- _Exercise input_:
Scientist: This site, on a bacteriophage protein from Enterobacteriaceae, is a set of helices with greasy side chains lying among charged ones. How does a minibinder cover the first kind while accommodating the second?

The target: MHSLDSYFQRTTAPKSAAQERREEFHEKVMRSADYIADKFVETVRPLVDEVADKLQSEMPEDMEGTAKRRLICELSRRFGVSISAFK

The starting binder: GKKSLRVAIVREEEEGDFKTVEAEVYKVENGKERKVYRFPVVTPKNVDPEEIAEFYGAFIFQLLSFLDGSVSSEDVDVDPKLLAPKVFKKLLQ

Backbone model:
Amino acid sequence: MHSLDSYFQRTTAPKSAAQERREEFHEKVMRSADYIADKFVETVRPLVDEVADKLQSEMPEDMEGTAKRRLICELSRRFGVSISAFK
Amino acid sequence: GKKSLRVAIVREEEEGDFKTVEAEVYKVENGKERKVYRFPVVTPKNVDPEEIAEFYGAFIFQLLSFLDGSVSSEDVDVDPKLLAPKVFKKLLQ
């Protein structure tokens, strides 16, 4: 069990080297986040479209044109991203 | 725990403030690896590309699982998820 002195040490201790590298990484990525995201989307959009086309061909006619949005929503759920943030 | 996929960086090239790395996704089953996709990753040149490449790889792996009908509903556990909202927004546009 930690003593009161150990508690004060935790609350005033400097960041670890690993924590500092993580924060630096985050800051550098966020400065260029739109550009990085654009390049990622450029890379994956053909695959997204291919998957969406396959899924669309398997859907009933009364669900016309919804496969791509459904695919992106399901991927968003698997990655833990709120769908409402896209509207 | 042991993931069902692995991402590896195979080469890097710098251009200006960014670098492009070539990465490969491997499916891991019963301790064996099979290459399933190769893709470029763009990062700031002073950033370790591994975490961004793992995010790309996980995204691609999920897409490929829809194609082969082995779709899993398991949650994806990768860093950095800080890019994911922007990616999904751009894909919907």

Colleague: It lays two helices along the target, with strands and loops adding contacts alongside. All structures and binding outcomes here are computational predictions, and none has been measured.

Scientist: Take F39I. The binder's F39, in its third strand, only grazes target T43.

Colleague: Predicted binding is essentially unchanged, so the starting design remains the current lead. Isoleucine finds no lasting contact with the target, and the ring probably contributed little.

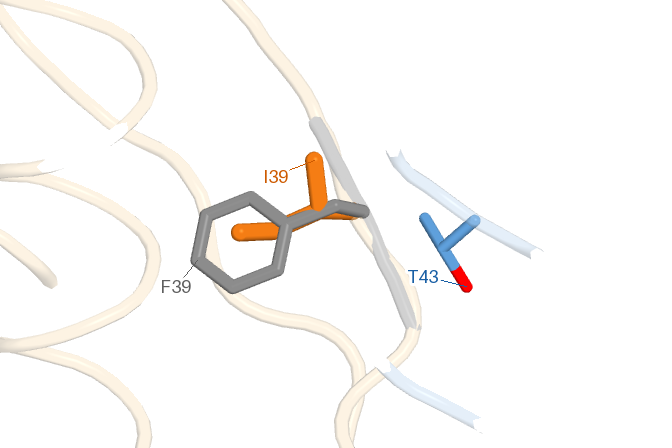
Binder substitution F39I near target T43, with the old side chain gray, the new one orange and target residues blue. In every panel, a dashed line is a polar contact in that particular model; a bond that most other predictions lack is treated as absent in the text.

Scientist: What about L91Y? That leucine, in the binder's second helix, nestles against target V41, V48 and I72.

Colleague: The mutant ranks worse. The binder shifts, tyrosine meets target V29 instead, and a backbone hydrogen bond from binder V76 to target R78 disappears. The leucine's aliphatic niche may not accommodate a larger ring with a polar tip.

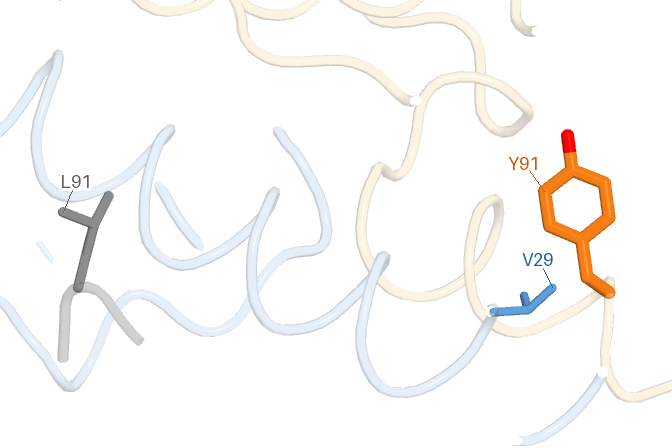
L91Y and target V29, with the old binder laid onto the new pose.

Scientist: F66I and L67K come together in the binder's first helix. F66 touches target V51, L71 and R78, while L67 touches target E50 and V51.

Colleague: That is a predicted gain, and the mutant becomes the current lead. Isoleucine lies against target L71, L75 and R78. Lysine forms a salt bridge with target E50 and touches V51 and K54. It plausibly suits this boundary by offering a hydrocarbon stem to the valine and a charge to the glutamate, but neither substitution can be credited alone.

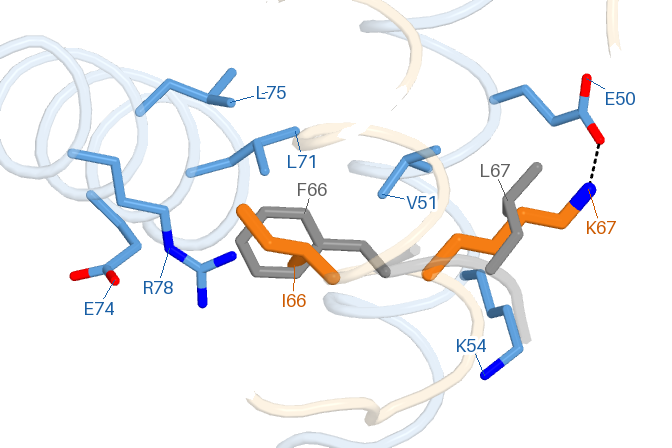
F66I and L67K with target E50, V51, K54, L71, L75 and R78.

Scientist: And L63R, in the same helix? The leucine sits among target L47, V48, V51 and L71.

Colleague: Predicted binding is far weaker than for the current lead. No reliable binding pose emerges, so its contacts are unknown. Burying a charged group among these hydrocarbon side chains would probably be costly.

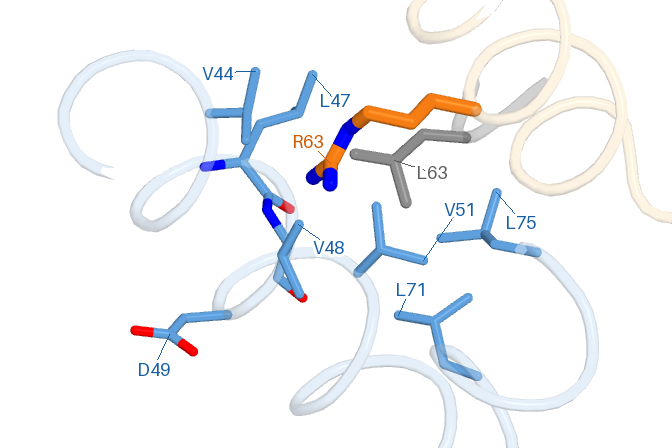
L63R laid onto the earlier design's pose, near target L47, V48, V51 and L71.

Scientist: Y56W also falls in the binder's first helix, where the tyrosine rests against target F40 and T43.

* * *

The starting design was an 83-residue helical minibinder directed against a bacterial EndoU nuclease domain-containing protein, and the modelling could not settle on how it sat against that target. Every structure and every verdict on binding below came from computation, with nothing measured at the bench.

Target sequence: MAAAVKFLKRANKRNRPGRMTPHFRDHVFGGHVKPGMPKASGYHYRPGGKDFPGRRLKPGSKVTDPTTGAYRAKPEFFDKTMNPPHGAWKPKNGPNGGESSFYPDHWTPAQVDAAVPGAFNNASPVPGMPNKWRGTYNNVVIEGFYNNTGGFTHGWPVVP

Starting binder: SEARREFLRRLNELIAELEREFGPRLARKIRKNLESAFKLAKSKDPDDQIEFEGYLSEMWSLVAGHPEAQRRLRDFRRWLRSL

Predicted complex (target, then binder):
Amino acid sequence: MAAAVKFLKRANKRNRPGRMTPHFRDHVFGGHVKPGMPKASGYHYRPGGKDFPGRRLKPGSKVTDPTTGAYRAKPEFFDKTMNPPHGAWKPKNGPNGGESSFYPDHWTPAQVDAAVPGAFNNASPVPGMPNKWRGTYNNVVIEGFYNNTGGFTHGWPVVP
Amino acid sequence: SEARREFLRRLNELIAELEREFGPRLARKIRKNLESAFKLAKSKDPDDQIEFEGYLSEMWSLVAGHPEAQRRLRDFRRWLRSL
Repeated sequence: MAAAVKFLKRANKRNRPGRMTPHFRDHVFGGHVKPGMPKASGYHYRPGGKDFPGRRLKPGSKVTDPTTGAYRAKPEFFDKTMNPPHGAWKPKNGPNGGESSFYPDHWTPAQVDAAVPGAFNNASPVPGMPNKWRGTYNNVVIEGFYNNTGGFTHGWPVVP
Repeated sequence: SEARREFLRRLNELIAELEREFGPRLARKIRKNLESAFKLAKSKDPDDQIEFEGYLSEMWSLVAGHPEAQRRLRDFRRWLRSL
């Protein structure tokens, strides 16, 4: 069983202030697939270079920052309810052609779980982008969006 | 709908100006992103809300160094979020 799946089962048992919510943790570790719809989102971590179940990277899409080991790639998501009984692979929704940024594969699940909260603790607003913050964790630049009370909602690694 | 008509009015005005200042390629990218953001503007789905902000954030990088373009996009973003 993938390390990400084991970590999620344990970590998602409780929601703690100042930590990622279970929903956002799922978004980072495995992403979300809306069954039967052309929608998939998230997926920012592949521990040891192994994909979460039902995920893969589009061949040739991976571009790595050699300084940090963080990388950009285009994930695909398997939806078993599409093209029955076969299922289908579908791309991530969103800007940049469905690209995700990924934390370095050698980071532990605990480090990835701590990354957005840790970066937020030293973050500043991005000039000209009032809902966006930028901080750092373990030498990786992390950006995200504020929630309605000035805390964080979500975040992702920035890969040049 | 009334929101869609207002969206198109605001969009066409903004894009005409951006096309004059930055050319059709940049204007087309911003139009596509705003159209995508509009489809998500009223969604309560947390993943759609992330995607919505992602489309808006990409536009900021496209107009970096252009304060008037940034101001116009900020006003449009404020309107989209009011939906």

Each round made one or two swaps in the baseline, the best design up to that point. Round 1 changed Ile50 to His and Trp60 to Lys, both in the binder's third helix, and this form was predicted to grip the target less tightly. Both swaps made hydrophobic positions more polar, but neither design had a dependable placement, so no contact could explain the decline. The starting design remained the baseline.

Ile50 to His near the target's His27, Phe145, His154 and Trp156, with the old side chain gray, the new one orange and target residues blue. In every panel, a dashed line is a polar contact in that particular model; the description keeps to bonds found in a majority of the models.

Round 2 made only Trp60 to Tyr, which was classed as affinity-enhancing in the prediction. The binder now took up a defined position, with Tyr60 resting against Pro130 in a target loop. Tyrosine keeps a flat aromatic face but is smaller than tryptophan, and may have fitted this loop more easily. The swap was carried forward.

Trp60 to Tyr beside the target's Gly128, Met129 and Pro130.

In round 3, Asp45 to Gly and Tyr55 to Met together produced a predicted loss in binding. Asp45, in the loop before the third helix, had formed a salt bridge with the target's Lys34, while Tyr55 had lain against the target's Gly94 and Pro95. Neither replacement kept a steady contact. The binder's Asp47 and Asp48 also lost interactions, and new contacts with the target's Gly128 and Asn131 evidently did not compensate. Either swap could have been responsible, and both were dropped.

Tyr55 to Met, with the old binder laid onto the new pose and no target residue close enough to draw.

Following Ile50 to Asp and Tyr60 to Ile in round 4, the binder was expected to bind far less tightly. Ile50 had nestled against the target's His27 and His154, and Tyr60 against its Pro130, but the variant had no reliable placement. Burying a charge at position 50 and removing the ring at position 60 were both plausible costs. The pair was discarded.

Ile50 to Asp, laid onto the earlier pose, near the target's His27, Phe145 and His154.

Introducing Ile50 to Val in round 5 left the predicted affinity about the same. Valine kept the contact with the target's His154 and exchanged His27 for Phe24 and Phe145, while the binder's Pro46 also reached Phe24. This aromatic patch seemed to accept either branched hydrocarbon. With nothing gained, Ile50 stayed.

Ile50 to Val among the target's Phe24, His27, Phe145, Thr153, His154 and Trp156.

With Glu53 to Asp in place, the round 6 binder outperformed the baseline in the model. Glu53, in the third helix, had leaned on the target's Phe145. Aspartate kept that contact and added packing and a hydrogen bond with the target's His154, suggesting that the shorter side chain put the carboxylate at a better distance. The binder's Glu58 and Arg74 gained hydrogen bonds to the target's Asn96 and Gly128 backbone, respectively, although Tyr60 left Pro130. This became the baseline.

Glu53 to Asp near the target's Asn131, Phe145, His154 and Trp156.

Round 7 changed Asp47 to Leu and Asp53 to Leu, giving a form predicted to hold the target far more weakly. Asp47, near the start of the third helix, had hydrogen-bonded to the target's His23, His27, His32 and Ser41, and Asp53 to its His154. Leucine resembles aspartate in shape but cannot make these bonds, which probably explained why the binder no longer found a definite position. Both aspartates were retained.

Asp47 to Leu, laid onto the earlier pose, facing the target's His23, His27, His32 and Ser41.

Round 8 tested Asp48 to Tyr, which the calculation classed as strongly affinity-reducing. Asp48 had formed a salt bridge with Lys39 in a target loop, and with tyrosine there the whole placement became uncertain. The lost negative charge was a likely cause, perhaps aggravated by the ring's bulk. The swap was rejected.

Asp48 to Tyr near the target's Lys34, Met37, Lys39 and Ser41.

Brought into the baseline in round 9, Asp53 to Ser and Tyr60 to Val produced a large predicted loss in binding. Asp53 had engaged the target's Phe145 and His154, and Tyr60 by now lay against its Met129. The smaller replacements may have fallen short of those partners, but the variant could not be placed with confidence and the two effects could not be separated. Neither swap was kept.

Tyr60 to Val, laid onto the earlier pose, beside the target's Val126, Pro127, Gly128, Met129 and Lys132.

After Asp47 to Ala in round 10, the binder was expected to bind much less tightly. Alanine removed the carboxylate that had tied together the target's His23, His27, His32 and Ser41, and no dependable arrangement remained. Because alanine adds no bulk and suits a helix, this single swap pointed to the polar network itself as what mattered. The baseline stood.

--

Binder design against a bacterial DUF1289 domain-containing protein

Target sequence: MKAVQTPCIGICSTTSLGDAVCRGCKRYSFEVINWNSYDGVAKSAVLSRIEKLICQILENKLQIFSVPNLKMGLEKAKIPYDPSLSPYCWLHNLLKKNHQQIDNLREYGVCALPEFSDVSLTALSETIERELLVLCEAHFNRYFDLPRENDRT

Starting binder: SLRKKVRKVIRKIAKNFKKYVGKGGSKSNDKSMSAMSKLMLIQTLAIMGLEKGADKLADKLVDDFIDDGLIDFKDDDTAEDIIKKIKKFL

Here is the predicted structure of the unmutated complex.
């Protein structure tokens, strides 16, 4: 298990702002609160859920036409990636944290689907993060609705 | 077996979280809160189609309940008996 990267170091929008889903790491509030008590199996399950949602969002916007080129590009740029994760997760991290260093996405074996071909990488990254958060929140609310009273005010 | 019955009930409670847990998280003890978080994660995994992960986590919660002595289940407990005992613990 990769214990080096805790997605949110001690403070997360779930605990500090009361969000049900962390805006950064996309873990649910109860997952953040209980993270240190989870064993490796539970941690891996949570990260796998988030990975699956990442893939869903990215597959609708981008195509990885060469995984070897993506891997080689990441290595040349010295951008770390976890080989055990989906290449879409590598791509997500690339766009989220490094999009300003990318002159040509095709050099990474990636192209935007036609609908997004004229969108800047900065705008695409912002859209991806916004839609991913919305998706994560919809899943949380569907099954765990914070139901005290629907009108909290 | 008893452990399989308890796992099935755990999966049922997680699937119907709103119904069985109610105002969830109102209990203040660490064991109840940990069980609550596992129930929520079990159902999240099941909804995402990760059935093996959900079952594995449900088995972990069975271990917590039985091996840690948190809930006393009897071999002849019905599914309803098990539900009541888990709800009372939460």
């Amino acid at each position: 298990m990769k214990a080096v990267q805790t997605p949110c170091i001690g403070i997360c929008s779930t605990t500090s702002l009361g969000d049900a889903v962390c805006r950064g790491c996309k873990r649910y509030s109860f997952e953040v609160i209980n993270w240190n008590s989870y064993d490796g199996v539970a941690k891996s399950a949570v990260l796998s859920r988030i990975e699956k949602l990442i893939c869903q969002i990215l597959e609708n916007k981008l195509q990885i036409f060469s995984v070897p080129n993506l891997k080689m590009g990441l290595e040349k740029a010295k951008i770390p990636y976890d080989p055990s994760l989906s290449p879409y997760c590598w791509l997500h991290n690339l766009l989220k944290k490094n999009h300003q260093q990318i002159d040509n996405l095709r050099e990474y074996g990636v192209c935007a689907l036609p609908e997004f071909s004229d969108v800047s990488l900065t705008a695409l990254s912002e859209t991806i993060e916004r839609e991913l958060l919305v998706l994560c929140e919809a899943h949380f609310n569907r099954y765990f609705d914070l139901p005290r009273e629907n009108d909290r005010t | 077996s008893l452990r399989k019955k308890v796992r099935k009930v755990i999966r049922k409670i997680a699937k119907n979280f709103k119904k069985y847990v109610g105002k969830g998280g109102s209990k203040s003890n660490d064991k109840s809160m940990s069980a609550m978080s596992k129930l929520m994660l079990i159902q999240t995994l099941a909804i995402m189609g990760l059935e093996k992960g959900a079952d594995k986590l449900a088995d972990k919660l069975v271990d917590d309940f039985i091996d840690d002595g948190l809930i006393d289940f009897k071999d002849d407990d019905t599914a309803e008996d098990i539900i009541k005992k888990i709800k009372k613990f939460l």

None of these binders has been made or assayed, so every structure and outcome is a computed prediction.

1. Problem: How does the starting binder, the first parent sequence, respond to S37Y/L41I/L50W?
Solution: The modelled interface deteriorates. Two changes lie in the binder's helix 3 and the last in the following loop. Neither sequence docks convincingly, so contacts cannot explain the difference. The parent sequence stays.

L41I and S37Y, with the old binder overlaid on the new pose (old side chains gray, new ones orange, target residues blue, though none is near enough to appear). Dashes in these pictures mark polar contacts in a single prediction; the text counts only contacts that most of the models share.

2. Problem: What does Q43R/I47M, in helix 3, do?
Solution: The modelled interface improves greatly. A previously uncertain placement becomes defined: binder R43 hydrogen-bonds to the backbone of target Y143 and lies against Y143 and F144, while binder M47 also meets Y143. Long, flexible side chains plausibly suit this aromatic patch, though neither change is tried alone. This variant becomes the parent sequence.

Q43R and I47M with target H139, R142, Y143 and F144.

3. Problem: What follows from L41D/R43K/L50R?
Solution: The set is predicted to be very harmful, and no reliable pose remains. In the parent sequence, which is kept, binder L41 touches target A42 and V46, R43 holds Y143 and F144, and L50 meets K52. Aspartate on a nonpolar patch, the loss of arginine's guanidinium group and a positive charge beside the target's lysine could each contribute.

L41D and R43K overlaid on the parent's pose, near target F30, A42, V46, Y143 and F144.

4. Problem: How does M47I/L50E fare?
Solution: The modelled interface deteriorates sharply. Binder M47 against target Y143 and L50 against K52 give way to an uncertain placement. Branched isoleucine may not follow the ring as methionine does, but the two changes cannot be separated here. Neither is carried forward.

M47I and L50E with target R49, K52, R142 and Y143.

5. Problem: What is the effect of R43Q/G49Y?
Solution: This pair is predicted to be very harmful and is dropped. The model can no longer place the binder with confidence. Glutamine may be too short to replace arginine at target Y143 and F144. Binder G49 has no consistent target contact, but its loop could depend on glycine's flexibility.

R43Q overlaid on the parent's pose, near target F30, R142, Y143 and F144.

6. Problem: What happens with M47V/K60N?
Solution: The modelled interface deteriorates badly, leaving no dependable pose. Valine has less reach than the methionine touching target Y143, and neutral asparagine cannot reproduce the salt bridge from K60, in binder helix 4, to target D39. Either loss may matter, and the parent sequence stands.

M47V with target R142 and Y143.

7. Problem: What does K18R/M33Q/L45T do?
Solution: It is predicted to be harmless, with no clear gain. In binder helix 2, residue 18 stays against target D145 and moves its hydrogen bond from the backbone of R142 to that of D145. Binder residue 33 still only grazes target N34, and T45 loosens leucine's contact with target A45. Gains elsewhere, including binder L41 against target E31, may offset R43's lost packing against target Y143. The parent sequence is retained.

- _Directions for this task_:
In the records above, count the lines holding the word "Repeated"; give only that number.

- _Output_:
2